- Task directions -
Take the records below and retype them line by line, from the first line through the one containing "Structure prediction before"; stop there.

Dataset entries
------------------------

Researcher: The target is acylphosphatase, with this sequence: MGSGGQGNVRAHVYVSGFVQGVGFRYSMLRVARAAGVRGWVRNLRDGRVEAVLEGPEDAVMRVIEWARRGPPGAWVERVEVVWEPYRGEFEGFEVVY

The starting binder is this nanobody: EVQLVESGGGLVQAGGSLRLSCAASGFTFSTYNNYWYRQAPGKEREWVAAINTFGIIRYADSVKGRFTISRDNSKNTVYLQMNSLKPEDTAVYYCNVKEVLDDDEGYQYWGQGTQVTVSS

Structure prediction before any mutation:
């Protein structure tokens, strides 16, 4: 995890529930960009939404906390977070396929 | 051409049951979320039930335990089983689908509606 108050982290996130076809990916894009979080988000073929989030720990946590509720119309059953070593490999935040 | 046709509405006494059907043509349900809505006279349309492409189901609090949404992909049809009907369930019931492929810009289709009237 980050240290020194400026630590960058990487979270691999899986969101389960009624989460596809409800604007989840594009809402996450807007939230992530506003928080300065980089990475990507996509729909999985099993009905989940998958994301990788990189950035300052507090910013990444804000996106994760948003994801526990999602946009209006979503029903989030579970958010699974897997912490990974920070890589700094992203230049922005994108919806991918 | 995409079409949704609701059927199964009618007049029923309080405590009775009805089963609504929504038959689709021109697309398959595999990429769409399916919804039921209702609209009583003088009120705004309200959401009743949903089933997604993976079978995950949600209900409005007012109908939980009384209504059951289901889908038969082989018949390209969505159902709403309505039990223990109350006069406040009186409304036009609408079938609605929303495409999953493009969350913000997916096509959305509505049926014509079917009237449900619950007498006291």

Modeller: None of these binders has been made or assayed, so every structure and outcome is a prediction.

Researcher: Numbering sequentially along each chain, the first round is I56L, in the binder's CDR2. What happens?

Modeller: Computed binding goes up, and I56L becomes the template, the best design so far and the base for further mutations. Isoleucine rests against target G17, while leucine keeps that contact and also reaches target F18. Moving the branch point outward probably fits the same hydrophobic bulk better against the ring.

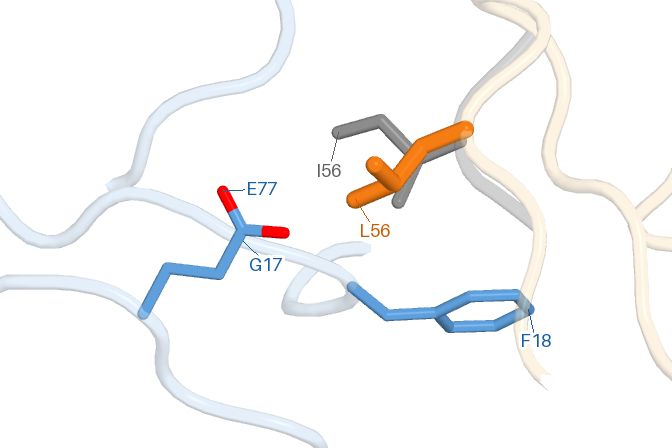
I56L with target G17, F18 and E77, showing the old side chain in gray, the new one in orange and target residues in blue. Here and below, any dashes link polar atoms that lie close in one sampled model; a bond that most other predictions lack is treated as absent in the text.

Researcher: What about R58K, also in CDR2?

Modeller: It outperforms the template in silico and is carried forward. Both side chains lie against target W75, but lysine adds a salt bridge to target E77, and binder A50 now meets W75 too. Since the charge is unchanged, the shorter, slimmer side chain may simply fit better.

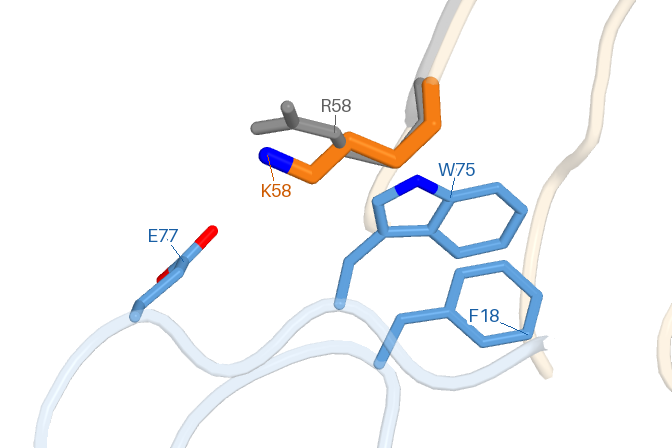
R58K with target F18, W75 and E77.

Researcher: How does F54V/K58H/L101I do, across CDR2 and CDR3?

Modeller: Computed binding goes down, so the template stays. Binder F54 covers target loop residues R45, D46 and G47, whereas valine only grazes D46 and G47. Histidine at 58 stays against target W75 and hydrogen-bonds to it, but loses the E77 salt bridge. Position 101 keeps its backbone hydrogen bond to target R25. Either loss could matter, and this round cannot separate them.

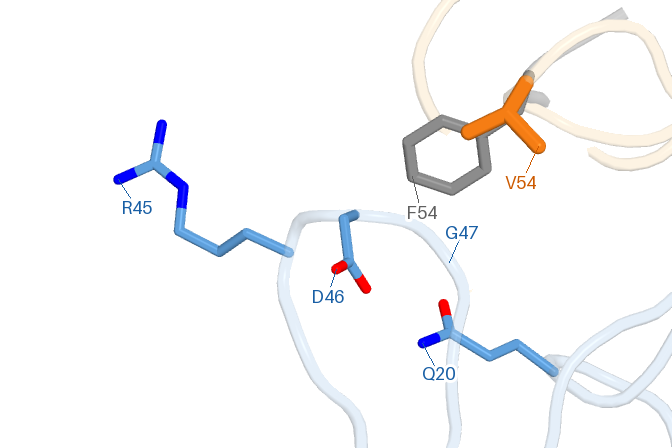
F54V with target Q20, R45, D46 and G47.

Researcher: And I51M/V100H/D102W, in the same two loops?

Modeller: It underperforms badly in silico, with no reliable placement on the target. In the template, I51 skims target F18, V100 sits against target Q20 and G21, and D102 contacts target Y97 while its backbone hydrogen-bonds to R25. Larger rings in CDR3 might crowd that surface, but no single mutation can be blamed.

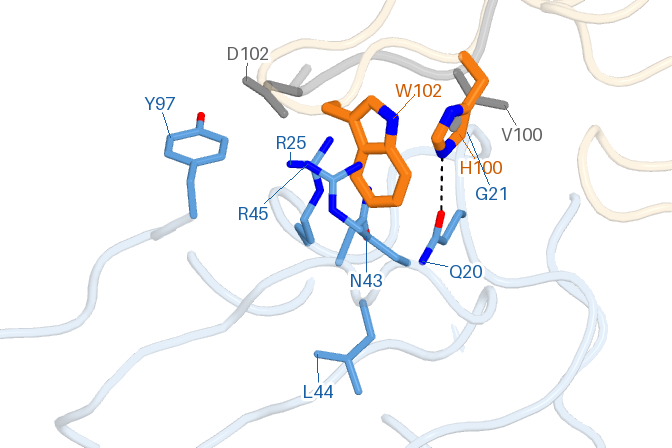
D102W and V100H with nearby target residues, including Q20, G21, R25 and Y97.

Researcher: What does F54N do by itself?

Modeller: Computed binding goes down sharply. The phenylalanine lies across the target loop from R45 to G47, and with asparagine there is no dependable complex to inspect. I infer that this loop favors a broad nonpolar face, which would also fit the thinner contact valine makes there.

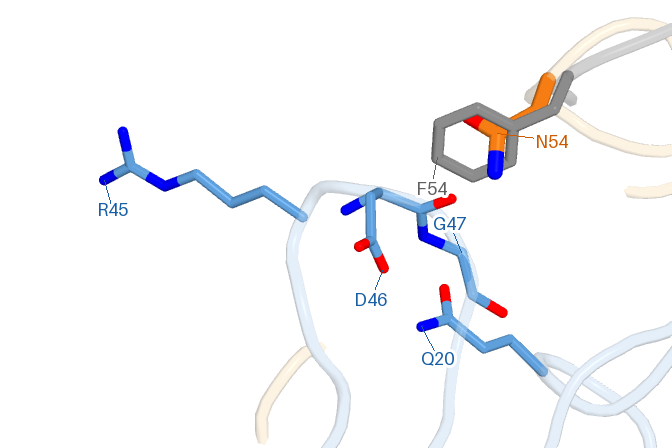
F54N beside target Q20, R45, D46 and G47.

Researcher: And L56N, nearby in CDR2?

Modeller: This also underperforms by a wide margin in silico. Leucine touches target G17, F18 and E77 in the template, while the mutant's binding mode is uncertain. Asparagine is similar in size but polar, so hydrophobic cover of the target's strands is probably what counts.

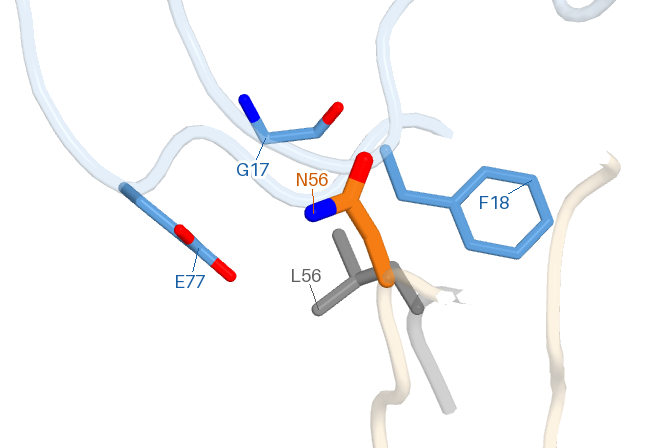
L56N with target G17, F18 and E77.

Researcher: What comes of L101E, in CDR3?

------------------------

- Result -
Researcher: The target is acylphosphatase, with this sequence: MGSGGQGNVRAHVYVSGFVQGVGFRYSMLRVARAAGVRGWVRNLRDGRVEAVLEGPEDAVMRVIEWARRGPPGAWVERVEVVWEPYRGEFEGFEVVY

The starting binder is this nanobody: EVQLVESGGGLVQAGGSLRLSCAASGFTFSTYNNYWYRQAPGKEREWVAAINTFGIIRYADSVKGRFTISRDNSKNTVYLQMNSLKPEDTAVYYCNVKEVLDDDEGYQYWGQGTQVTVSS

Structure prediction before any mutation:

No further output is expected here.